→ **WORK REQUEST**: What is the number of lines in these entries that include "packing"? Write that number and no other text.

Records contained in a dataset
--------

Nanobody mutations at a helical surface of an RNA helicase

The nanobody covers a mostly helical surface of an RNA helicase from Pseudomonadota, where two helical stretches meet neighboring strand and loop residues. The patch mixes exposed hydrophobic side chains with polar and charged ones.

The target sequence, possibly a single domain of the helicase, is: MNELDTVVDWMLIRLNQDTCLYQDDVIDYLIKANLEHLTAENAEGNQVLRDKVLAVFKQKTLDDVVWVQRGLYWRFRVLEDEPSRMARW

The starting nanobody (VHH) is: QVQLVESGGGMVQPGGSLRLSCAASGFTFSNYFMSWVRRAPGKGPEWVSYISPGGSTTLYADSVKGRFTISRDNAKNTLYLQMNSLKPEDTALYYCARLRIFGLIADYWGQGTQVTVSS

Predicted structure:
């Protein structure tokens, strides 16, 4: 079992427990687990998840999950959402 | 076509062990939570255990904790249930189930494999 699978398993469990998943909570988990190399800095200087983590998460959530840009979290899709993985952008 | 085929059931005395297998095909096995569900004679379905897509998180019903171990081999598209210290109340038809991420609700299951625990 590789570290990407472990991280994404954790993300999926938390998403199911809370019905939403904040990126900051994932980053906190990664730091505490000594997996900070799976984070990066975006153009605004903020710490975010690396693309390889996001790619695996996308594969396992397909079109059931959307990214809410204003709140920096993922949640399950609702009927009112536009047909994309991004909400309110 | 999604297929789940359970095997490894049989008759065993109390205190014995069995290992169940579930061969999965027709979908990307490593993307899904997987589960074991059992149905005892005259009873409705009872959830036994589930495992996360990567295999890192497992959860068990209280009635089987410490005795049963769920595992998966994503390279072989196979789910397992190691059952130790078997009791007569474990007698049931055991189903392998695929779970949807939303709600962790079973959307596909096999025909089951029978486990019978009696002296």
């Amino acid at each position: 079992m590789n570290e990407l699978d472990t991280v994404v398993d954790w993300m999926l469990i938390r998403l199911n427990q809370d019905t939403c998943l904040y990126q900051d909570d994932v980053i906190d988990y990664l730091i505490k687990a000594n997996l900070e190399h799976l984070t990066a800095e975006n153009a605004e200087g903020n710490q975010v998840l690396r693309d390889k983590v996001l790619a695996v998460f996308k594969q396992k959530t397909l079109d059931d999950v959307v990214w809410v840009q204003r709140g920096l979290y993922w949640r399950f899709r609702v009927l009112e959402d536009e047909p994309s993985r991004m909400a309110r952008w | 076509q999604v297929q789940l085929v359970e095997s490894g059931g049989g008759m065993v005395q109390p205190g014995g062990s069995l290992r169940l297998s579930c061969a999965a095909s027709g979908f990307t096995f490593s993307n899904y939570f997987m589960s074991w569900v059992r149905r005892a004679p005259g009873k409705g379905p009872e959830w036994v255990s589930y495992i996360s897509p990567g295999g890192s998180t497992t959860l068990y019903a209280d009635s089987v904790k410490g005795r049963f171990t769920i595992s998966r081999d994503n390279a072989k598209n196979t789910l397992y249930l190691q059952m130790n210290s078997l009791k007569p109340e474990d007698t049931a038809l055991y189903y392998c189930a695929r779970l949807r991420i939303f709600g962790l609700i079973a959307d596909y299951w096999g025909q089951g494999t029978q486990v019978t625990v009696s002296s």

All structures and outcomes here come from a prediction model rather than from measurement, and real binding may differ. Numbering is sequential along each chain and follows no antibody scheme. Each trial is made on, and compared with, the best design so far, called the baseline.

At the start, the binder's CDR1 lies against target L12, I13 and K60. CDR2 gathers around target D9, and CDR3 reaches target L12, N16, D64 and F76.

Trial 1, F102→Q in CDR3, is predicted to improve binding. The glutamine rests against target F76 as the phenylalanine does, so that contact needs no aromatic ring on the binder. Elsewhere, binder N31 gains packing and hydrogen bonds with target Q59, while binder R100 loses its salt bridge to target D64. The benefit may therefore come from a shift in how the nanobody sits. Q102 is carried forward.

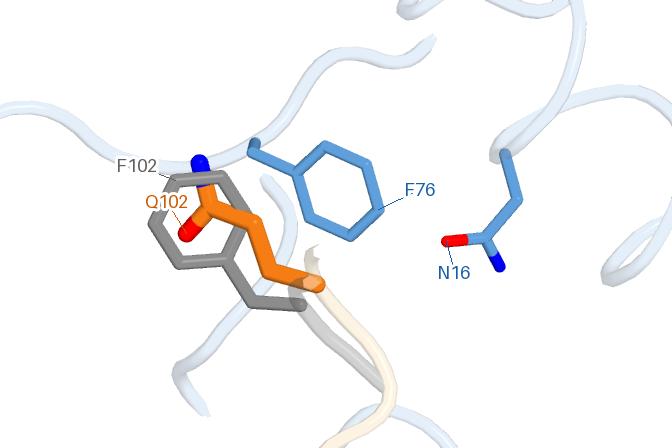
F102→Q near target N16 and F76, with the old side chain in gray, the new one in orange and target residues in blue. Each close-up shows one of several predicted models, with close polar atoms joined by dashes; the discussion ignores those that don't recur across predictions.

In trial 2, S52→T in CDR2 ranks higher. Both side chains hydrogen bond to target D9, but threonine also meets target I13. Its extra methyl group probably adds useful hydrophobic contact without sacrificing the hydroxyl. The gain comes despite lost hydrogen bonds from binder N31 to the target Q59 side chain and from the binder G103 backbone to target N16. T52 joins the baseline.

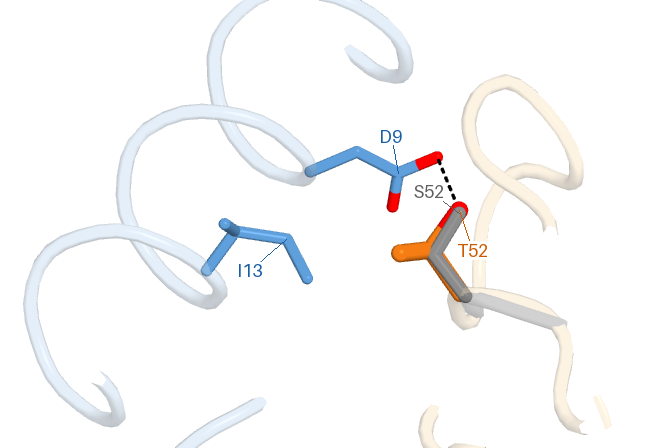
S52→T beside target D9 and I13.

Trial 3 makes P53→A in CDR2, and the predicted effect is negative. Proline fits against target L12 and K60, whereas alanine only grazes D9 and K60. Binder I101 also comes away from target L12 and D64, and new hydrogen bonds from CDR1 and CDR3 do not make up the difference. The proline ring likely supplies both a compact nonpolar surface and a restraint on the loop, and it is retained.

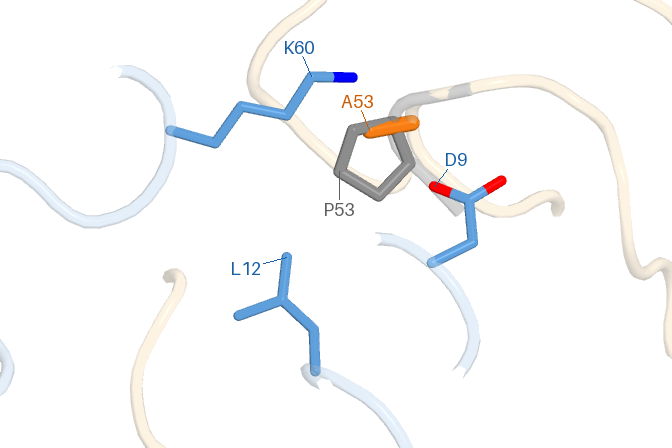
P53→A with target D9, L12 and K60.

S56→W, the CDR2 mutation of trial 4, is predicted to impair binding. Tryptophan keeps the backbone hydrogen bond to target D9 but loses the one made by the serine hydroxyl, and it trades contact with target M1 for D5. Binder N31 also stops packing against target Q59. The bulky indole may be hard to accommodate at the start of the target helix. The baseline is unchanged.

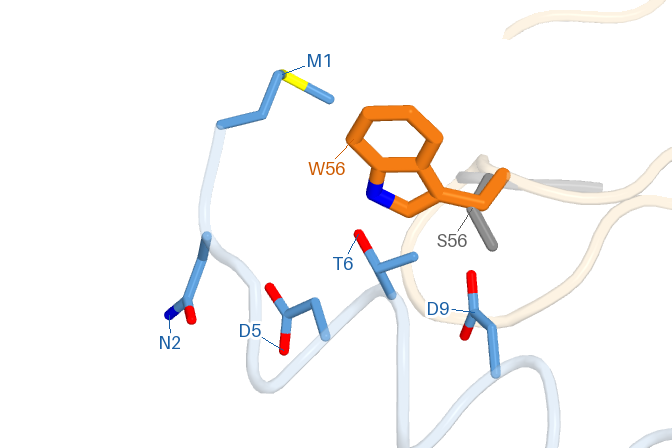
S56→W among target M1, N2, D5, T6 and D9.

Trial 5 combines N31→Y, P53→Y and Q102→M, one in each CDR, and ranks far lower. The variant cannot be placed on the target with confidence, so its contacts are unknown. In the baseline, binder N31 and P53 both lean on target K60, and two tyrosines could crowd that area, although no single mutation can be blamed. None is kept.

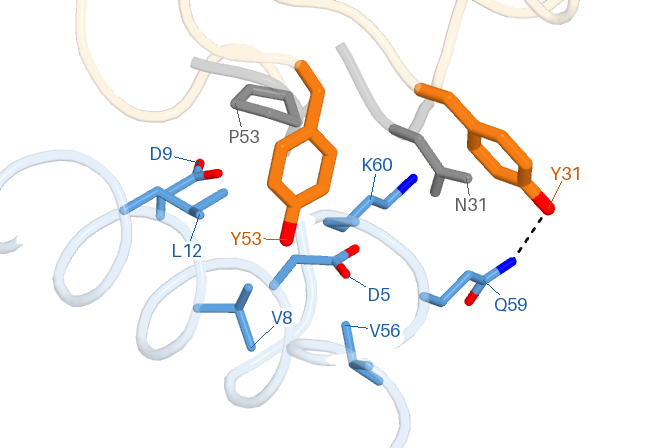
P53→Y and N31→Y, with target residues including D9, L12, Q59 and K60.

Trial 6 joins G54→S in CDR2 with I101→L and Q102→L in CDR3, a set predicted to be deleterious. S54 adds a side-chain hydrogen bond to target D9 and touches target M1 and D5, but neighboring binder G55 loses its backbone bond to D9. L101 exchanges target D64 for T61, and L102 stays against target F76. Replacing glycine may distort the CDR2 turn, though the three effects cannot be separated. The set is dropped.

--------

→ **WRITTEN ANSWER**: 2